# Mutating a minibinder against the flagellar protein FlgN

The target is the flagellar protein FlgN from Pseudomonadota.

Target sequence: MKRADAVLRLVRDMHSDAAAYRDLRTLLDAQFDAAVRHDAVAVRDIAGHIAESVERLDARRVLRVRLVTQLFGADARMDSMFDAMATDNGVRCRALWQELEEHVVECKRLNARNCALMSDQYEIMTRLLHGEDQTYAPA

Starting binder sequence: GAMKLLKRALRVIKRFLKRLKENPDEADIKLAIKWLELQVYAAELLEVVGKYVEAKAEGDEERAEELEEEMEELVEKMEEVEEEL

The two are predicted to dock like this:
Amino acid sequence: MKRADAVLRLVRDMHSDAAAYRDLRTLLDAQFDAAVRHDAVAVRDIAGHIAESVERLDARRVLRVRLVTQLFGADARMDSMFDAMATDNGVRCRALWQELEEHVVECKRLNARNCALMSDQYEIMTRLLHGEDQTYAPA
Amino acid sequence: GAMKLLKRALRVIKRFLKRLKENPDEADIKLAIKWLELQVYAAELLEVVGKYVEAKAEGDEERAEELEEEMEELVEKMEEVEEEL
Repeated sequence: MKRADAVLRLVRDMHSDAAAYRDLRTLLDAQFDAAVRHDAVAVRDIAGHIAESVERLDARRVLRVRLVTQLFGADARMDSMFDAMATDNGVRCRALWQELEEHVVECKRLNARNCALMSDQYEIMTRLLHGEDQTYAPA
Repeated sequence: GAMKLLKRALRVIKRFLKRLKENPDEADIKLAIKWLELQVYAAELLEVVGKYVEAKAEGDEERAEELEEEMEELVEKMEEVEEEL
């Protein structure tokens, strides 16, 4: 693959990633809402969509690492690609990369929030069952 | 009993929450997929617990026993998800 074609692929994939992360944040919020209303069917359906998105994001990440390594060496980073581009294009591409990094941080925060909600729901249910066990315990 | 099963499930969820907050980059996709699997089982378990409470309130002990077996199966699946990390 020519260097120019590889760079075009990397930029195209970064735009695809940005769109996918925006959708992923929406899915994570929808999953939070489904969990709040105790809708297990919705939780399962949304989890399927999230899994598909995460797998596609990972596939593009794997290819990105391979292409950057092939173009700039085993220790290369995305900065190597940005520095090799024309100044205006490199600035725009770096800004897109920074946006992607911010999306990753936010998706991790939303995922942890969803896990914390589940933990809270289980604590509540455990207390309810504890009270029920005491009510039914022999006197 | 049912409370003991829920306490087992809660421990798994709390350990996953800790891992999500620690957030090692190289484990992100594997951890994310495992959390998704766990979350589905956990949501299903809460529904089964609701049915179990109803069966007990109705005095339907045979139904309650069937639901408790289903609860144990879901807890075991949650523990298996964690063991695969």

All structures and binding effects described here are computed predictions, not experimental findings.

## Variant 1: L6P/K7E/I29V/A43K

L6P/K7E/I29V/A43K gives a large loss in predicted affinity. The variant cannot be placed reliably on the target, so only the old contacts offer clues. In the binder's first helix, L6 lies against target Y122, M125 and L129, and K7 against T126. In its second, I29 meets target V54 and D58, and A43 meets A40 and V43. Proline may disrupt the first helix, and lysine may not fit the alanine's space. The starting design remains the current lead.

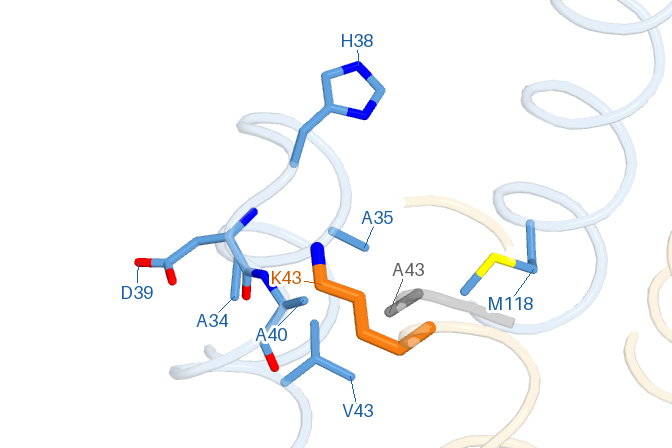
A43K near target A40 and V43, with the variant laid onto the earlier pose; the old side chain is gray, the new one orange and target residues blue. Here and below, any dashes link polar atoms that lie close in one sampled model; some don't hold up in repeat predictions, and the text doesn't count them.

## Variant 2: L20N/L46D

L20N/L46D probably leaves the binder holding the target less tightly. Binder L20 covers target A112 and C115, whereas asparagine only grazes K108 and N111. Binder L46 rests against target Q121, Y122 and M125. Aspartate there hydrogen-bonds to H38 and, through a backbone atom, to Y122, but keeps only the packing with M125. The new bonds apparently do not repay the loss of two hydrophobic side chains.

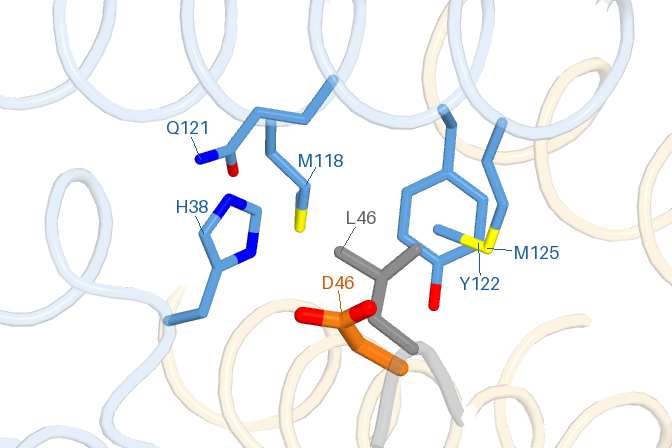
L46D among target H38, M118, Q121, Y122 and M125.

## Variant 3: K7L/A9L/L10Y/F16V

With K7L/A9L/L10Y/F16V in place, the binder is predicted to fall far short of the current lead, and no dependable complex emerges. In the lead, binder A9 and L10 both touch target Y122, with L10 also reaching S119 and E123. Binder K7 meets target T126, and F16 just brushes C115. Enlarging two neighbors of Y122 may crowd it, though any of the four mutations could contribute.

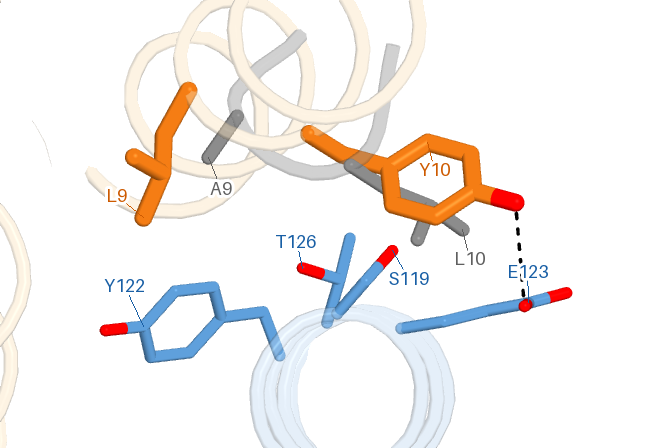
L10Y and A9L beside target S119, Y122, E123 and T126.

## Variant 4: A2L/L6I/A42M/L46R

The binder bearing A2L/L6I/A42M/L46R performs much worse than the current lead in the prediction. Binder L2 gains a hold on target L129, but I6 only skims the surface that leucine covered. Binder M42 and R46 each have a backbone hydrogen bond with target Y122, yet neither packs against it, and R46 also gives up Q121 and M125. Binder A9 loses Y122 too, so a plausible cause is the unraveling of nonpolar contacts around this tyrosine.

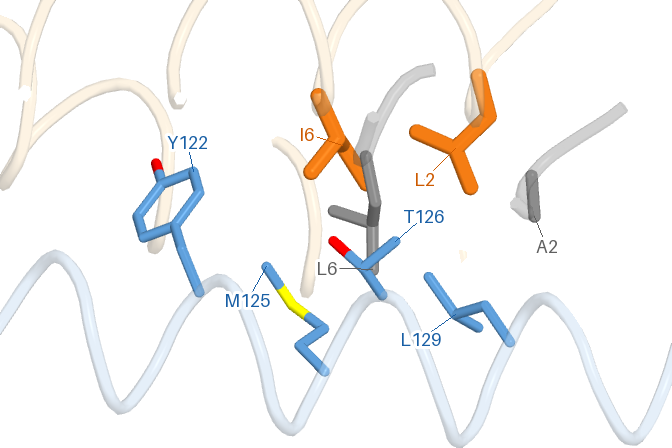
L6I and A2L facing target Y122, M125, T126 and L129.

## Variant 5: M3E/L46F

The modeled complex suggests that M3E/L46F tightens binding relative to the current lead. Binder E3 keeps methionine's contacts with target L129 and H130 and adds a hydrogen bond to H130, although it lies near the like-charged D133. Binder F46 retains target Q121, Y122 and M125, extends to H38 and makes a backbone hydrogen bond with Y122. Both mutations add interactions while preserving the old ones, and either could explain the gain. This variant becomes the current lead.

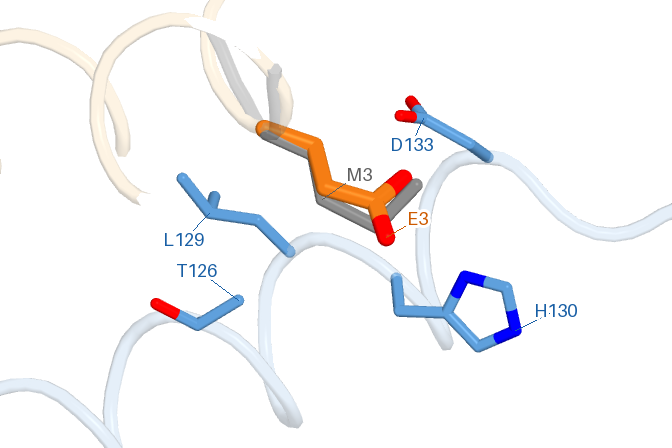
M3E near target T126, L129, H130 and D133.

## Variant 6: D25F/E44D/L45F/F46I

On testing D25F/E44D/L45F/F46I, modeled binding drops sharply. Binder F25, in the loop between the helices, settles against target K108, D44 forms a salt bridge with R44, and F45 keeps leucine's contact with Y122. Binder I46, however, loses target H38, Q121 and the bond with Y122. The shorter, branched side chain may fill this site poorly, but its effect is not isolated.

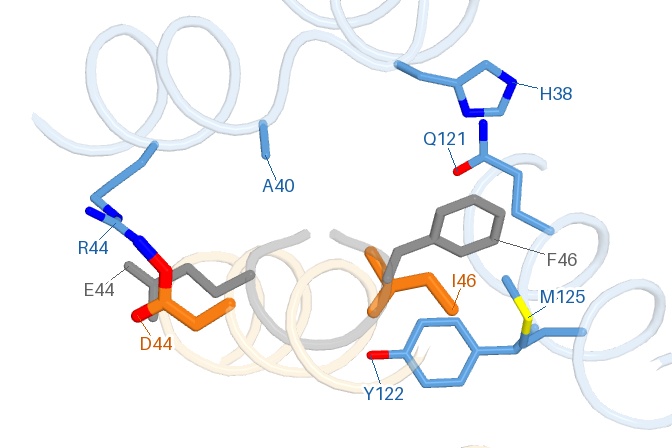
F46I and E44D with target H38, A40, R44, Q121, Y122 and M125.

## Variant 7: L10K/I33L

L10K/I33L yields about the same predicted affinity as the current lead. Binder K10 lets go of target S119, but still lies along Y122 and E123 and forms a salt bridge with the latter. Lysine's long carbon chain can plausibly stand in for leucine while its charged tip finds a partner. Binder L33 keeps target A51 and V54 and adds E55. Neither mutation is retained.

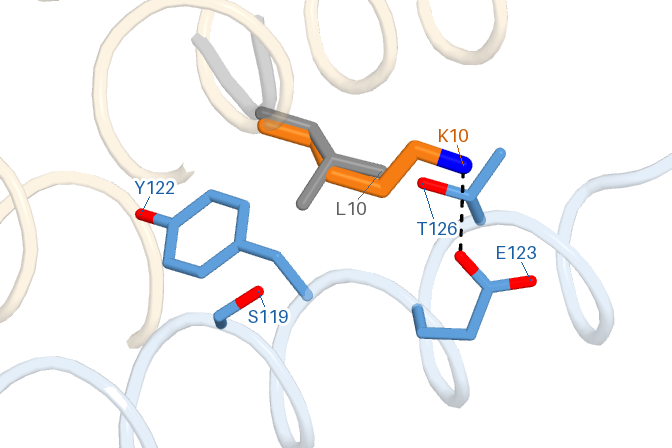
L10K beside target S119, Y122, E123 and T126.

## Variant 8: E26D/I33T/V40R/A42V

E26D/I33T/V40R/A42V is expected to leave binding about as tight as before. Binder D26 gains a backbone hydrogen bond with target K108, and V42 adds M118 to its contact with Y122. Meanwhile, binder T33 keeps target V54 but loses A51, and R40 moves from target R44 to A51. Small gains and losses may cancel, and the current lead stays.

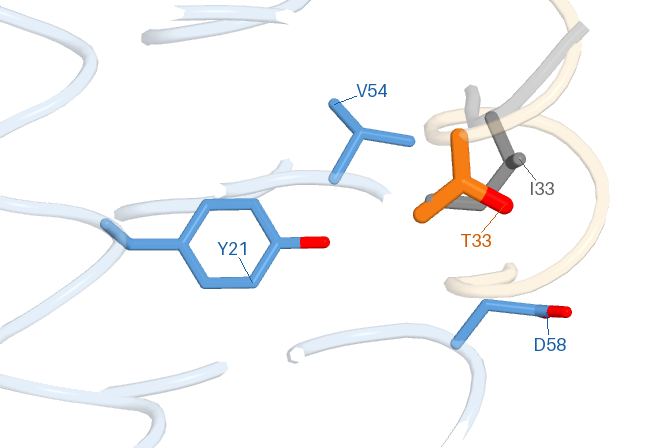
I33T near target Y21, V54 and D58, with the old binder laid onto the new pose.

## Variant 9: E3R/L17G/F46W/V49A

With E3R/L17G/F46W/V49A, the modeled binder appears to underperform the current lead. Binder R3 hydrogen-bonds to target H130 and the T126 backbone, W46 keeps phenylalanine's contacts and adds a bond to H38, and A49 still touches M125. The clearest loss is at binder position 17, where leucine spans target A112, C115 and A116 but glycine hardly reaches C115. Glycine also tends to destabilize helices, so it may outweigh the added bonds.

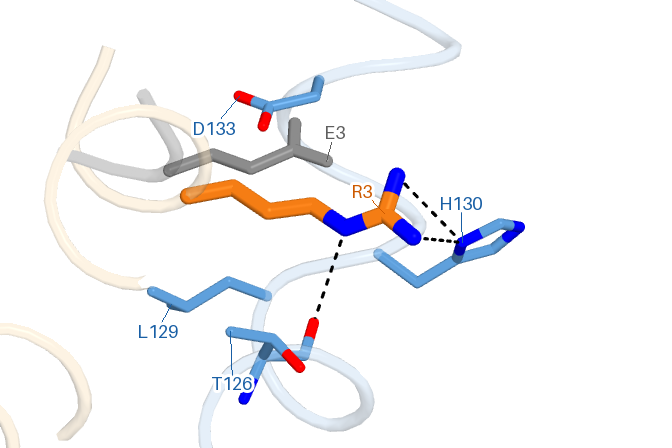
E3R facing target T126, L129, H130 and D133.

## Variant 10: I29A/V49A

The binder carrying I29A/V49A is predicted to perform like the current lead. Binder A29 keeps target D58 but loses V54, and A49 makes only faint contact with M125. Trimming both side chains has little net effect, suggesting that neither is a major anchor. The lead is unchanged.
· · · · ·
▸ Exercise details
The material above holds pictures; leave them out and set down exactly the lines from the line with "On testing D25F/E44D/L45F/F46I, modeled" to the line with "## Variant 8: E26D/I33T/V40R/A42V", both included.

▸ Result below
On testing D25F/E44D/L45F/F46I, modeled binding drops sharply. Binder F25, in the loop between the helices, settles against target K108, D44 forms a salt bridge with R44, and F45 keeps leucine's contact with Y122. Binder I46, however, loses target H38, Q121 and the bond with Y122. The shorter, branched side chain may fill this site poorly, but its effect is not isolated.

F46I and E44D with target H38, A40, R44, Q121, Y122 and M125.

## Variant 7: L10K/I33L

L10K/I33L yields about the same predicted affinity as the current lead. Binder K10 lets go of target S119, but still lies along Y122 and E123 and forms a salt bridge with the latter. Lysine's long carbon chain can plausibly stand in for leucine while its charged tip finds a partner. Binder L33 keeps target A51 and V54 and adds E55. Neither mutation is retained.

L10K beside target S119, Y122, E123 and T126.

## Variant 8: E26D/I33T/V40R/A42V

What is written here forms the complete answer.